On Oct 19, 2009, at 10:45 AM, Simon Eisenmann wrote:

Am Montag, den 19.10.2009, 10:37 -0400 schrieb Adam Kocoloski:
o, until JIRA comes back online I'll follow up with that here.  I
think I could see how repeated pull replications in rapid succession
could end up blowing through sockets.  Each pull replication sets up
one new connection for the _changes feed, and tears it down at the
end
(everything else replication-related goes through a connection
pool).
Do enough of those very short requests and you could end up with
lots
of connections in TIME_WAIT and eventually run out of sockets.
FWIW,
the default Erlang limit is slightly less than 1024.  If your
update_notification process uses a new connection for every POST to
_replicate you'll hit the system limit (also 1024 in Ubuntu IIRC)
twice as fast.

I see that you mean. Though i am using a connection pool in the update
notification as well. I verified that i am not leaking connections on
the client side. The only reason i have to throw away and open a nw
connection is if the response is returned chunked.

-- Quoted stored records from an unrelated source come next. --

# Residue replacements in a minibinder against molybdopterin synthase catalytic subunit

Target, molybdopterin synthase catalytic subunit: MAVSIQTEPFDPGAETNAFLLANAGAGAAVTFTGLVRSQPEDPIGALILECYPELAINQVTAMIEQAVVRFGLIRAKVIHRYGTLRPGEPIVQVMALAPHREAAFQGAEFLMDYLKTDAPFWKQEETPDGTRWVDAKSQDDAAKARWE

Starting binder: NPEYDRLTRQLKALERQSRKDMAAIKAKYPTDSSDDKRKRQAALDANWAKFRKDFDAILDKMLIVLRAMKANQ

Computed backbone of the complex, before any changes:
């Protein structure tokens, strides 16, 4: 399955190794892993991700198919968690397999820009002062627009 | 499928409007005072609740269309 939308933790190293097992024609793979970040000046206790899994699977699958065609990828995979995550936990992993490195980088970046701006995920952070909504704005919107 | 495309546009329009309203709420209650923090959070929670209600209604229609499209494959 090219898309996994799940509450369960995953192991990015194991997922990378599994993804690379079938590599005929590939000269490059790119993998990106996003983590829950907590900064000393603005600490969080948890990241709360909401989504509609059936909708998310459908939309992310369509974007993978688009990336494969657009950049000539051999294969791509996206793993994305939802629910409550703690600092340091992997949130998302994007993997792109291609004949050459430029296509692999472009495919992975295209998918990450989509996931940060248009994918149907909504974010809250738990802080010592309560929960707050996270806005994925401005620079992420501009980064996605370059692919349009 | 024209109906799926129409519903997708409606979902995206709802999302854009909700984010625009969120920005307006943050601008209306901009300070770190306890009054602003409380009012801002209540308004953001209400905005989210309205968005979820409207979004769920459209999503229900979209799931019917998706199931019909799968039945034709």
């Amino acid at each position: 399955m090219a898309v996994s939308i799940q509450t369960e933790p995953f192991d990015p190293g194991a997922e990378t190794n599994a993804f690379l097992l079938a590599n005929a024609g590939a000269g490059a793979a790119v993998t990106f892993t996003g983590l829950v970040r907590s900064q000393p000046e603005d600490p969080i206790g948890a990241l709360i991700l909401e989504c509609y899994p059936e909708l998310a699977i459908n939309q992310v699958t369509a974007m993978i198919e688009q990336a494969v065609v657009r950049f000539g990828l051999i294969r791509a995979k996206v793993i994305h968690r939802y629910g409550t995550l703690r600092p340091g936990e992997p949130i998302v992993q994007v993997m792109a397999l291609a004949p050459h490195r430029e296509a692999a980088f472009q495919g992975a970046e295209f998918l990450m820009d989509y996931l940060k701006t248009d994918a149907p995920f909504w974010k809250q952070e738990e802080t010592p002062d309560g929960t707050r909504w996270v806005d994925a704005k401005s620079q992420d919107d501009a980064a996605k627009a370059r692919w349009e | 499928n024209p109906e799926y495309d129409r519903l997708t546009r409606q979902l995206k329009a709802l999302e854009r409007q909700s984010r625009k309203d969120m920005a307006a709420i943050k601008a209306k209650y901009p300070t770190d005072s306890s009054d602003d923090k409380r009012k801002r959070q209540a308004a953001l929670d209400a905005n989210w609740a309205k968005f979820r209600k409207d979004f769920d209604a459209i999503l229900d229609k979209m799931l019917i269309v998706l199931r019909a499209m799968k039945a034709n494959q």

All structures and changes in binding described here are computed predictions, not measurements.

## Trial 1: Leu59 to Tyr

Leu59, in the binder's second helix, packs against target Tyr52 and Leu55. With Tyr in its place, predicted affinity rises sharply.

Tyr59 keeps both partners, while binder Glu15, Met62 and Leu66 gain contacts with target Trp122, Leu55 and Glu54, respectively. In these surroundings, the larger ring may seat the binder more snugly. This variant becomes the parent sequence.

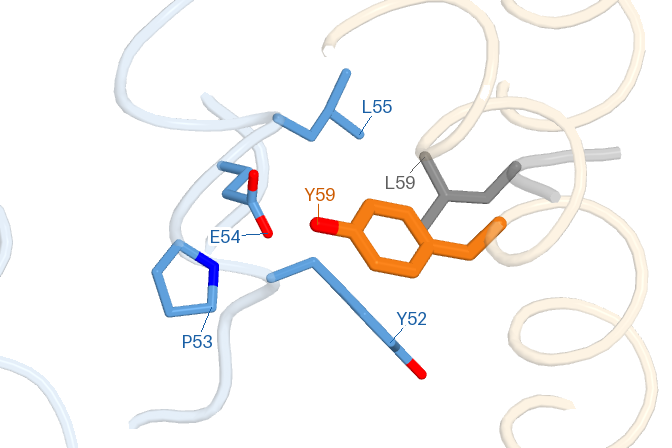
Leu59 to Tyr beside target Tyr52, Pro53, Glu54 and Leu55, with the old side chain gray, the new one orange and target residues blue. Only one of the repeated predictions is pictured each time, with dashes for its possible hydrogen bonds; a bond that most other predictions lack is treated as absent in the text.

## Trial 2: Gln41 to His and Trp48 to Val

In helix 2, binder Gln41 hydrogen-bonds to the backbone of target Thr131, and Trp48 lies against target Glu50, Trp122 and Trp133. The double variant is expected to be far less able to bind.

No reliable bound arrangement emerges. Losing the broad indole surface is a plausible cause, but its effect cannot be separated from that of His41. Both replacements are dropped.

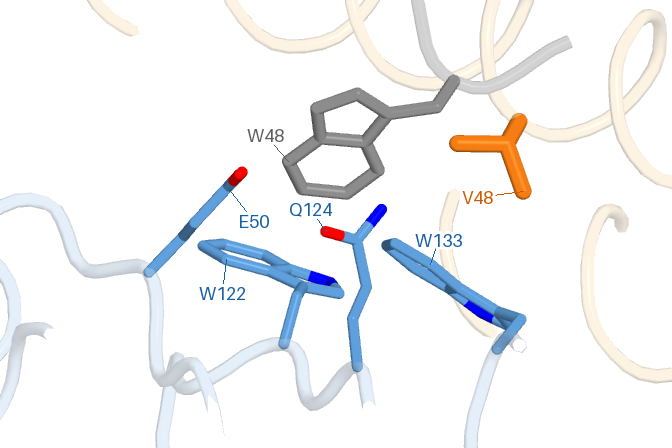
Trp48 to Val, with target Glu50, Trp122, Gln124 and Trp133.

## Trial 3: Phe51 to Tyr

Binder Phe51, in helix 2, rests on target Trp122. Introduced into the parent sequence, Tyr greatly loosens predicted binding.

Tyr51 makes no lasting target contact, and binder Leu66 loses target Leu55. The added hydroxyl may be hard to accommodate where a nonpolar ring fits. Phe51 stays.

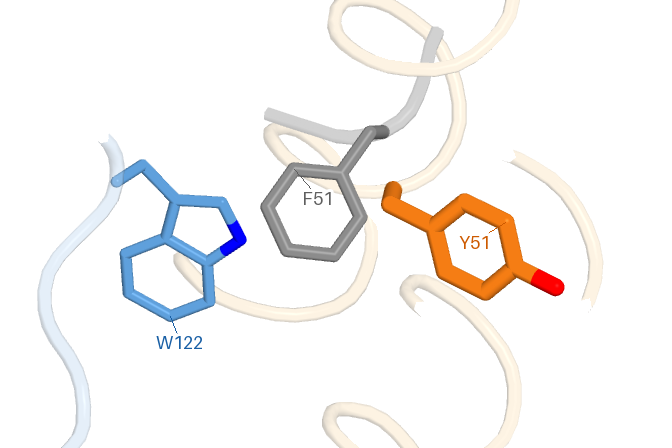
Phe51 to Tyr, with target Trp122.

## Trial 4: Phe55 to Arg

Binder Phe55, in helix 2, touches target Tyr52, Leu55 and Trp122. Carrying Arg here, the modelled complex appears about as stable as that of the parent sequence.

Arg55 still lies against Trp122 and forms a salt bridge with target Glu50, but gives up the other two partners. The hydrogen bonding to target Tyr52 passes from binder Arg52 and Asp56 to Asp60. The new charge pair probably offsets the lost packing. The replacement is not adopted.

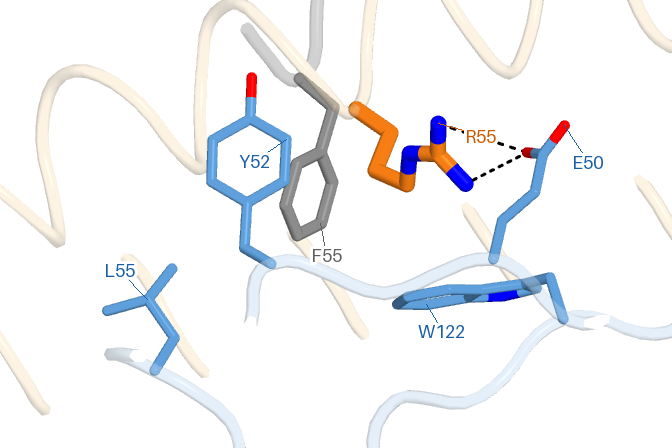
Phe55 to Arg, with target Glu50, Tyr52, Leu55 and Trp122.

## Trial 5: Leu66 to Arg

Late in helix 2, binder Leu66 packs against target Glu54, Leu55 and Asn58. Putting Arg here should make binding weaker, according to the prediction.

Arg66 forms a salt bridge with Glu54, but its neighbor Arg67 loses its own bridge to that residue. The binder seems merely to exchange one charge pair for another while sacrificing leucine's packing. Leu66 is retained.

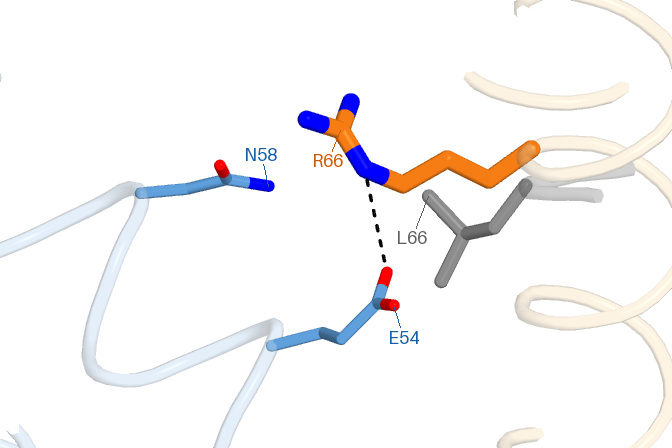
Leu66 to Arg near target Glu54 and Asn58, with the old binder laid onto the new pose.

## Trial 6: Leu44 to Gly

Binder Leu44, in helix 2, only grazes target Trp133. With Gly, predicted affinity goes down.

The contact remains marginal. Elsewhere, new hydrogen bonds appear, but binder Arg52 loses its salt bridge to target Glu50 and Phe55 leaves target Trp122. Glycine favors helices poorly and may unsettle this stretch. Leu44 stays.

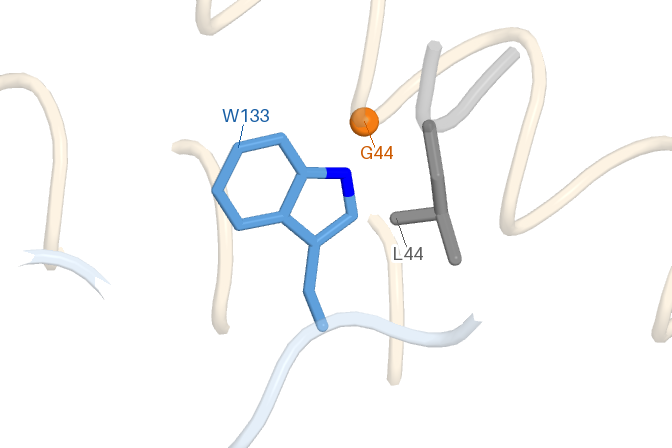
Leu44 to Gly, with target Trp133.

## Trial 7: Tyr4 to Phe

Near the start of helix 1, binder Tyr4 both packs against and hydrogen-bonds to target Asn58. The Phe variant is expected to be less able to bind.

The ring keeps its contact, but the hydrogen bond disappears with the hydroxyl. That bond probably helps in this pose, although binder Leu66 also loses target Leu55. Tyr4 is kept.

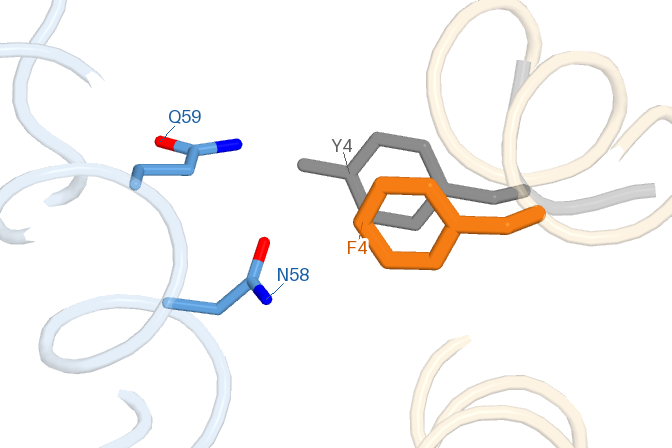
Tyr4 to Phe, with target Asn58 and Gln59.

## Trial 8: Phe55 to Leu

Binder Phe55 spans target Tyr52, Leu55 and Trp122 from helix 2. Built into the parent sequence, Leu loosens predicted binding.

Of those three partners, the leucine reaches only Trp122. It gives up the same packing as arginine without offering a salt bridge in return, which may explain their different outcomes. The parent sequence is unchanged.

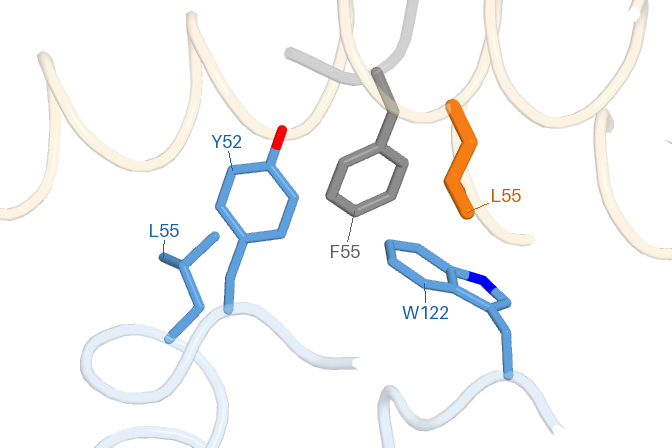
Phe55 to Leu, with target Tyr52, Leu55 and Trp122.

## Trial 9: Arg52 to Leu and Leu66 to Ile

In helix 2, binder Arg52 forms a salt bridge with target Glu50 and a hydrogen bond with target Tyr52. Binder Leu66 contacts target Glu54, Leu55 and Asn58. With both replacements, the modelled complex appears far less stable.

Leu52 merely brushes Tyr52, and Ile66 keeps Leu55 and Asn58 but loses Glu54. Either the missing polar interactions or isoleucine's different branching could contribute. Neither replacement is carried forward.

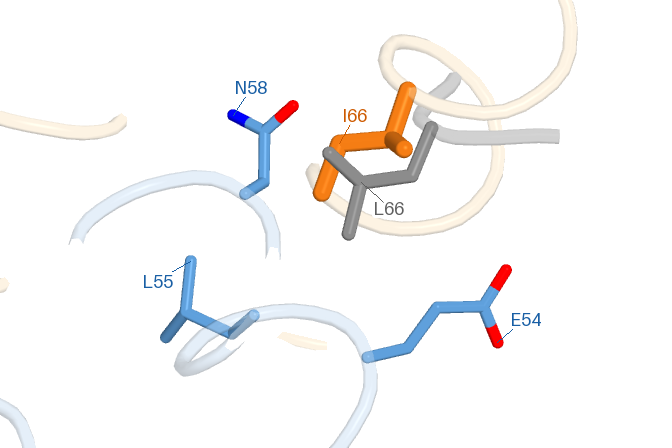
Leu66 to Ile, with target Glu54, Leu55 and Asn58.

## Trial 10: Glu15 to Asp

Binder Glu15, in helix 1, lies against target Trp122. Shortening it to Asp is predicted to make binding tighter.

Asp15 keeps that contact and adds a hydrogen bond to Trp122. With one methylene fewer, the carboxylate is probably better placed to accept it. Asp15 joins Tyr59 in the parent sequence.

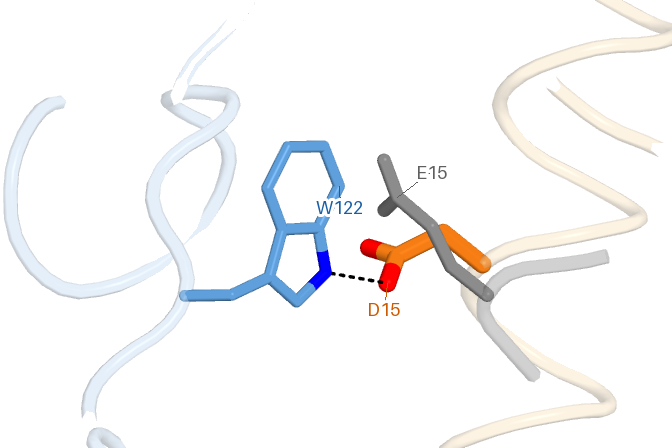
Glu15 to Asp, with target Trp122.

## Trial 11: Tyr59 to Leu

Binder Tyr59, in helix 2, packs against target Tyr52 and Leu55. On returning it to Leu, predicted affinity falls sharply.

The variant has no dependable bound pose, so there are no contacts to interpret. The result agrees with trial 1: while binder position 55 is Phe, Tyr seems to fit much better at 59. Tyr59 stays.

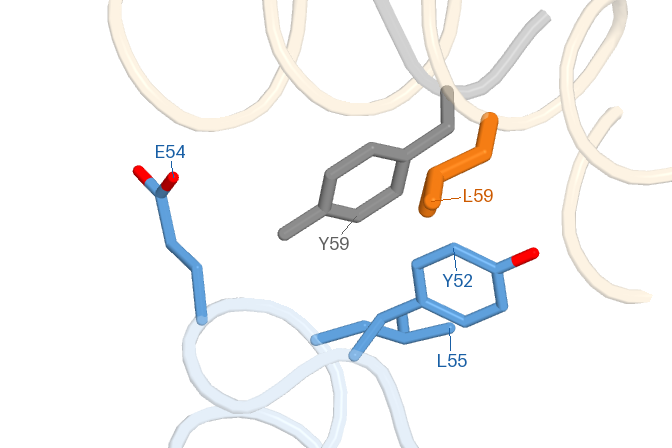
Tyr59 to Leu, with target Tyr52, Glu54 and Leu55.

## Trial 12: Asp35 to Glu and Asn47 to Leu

I see the reasons for chunged transfer encoding. Is there a way to
disable it on connections so i can make sure i have a fixed connection
pool size on the client?

Hi Simon, I'm not sure I follow why chunked responses require new connections, but in any event, I'm fairly certain that responses to _replicate are not chunked.

(Digression more appropriate for dev@) Does the client really have any control over whether the responses are chunked? I guess the "right" way to force no chunking from the client side would be to make an HTTP/ 1.0 request (with Connection: keep-alive if you still want the connection pool). We should check at some point to see if that actually works.